Channel Capacity of Electromagnetic Nanonetworks in the Terahertz Band

Nanotechnology is enabling the development of devices in a scale ranging from one to a few hundred nanometers. Coordination and information sharing among these nano-devices will lead towards the development of future nanonetworks, rising new applications of nanotechnology in the medical, environmental and military fields. Despite the major progress in nano-device design and fabrication, it is still not clear how these atomically precise machines will communicate. The latest advancements in graphene- based electronics have opened the door to electromagnetic communication among nano-devices in the terahertz band (0.1-10 THz).
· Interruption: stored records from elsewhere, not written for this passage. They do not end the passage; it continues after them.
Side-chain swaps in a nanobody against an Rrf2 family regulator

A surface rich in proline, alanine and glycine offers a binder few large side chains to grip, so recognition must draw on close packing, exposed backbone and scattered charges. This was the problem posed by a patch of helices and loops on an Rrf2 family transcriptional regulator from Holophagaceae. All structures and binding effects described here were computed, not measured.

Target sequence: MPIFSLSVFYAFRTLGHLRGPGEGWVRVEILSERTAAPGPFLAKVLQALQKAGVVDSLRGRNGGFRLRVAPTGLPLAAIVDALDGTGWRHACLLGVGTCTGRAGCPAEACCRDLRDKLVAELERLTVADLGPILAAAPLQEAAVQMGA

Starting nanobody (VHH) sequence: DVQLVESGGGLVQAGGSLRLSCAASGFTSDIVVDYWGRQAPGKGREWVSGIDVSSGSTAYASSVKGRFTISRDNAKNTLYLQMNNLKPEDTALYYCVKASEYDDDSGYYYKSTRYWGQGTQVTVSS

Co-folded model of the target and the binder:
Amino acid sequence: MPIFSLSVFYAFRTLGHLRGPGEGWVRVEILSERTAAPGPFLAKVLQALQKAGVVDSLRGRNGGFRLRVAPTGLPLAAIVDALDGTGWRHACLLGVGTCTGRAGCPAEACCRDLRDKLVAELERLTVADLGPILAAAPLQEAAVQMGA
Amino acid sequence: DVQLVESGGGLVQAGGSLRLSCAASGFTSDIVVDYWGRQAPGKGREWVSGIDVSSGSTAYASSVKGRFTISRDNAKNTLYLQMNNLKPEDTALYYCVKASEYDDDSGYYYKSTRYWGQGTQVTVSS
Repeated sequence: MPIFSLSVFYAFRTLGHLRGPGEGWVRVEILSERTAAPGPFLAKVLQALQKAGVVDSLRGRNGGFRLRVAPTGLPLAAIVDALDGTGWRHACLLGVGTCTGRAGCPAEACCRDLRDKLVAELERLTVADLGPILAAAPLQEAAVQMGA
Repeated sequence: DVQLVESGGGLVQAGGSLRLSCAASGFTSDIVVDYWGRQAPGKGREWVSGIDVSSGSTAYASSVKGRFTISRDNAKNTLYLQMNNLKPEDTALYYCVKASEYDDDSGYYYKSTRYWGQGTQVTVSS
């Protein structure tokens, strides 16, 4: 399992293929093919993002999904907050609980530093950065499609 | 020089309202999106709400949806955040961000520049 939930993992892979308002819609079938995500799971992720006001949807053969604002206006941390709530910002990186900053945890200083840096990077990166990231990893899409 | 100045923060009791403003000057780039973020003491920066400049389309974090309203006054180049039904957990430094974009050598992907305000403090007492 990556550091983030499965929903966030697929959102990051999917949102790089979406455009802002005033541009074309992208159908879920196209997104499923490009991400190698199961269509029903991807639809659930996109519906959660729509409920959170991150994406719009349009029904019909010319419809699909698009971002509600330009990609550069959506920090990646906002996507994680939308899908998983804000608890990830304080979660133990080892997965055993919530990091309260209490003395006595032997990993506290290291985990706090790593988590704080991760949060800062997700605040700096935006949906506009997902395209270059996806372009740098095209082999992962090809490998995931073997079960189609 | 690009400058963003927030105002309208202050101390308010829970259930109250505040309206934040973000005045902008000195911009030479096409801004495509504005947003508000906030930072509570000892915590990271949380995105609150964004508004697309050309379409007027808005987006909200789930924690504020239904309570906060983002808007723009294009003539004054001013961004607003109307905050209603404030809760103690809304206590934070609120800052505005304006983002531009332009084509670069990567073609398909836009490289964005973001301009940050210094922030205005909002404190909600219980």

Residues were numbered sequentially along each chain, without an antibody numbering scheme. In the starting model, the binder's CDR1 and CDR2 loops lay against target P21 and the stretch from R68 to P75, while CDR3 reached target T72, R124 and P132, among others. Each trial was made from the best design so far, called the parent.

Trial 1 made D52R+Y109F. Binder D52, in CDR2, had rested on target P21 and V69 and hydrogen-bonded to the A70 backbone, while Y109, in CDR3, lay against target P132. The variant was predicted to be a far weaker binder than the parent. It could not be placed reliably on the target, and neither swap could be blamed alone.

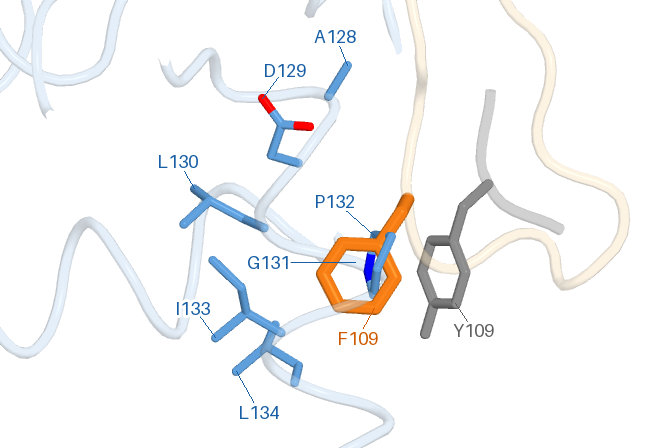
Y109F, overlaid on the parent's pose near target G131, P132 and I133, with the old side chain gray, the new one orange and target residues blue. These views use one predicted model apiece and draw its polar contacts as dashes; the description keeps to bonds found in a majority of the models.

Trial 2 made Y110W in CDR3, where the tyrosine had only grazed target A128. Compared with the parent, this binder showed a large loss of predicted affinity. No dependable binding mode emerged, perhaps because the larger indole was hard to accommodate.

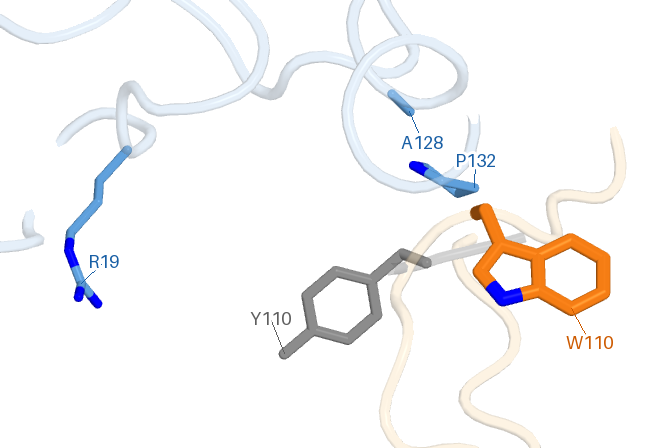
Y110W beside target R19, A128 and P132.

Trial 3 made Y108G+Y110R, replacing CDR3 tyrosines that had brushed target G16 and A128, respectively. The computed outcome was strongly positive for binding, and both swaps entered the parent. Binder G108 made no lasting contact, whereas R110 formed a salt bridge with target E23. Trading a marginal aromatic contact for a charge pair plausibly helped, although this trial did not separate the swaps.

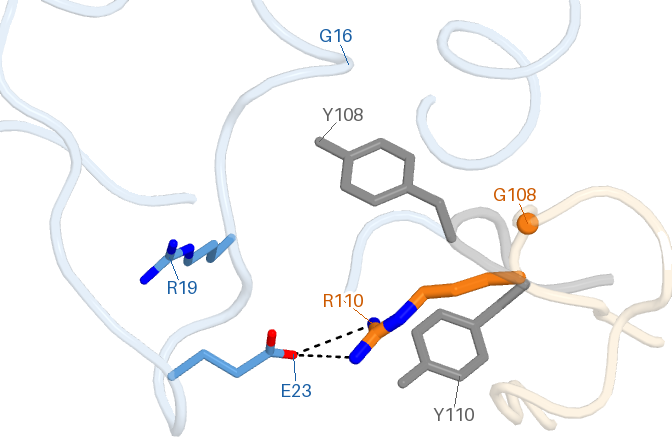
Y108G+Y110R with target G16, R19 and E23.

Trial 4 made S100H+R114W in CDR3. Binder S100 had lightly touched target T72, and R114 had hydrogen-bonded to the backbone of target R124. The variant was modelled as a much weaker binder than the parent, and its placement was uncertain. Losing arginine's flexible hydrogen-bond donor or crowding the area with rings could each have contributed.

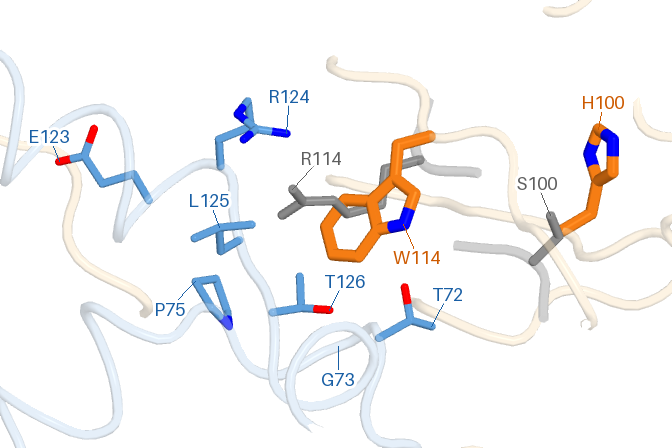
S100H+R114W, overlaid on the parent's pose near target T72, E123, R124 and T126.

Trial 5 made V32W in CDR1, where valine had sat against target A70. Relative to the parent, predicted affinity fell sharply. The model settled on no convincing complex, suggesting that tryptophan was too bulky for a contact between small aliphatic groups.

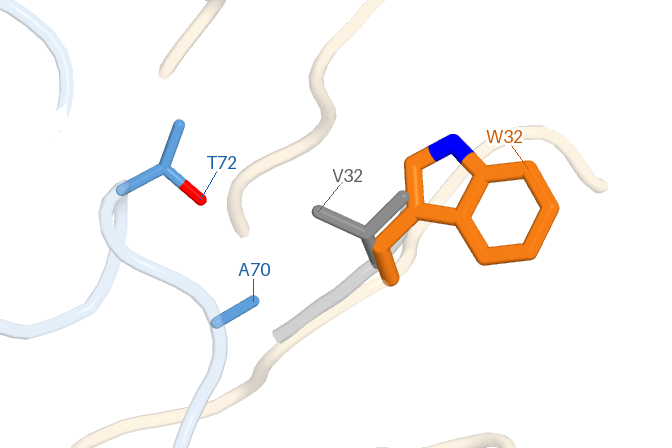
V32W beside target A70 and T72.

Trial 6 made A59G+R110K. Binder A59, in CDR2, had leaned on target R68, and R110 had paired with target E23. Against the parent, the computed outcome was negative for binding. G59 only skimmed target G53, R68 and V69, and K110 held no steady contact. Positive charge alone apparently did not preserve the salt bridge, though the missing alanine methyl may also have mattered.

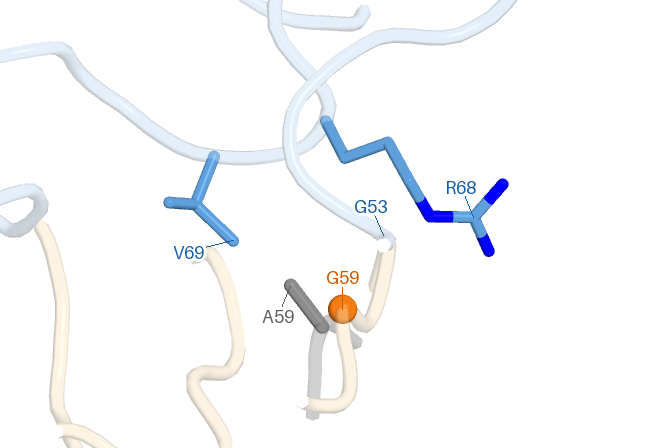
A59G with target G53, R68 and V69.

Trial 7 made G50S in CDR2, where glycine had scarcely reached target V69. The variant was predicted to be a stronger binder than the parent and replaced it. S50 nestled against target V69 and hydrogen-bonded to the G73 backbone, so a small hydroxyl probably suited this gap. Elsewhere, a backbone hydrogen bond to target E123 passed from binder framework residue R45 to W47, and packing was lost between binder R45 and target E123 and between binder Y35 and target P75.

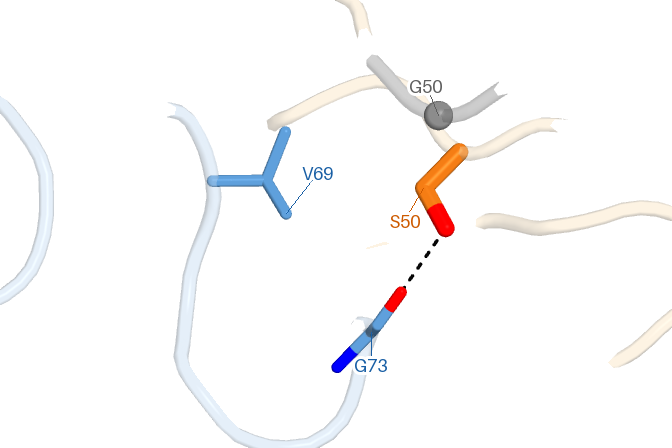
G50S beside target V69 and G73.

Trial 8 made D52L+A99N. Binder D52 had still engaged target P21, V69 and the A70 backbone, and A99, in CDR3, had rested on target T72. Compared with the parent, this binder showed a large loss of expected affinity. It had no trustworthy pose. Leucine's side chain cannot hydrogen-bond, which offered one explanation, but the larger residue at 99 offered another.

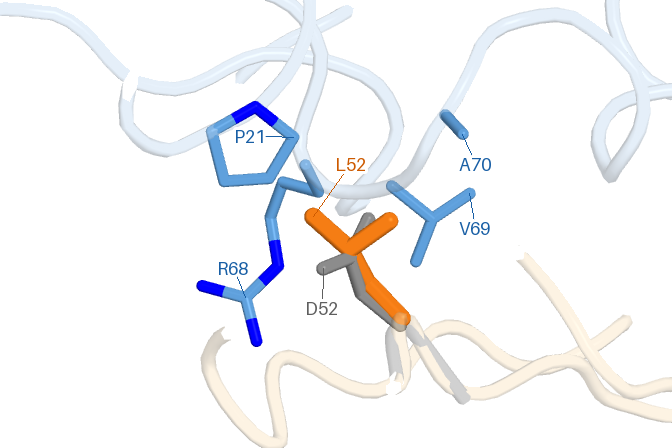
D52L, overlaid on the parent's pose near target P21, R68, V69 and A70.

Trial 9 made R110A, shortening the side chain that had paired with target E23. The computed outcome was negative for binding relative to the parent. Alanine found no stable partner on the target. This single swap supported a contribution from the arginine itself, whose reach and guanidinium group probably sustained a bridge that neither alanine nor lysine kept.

This frequency band can potentially provide very large bandwidths, ranging from the entire band to several gigahertz- wide windows, depending on the transmission distance and the molecular composition of the channel. In this paper, the capacity of the terahertz channel is numerically evaluated by using a new terahertz propagation model, for different channel molecular compositions, and under different power allocation schemes. A novel communication technique based on the transmission of ultra-short pulses, less than one picosecond long, is motivated and quantitatively compared to the capacity- optimal power allocation scheme. The results show that for the very short range, up to a few tens of millimeters, the transmission of short pulses offer a realistic and still efficient way to exploit the terahertz channel.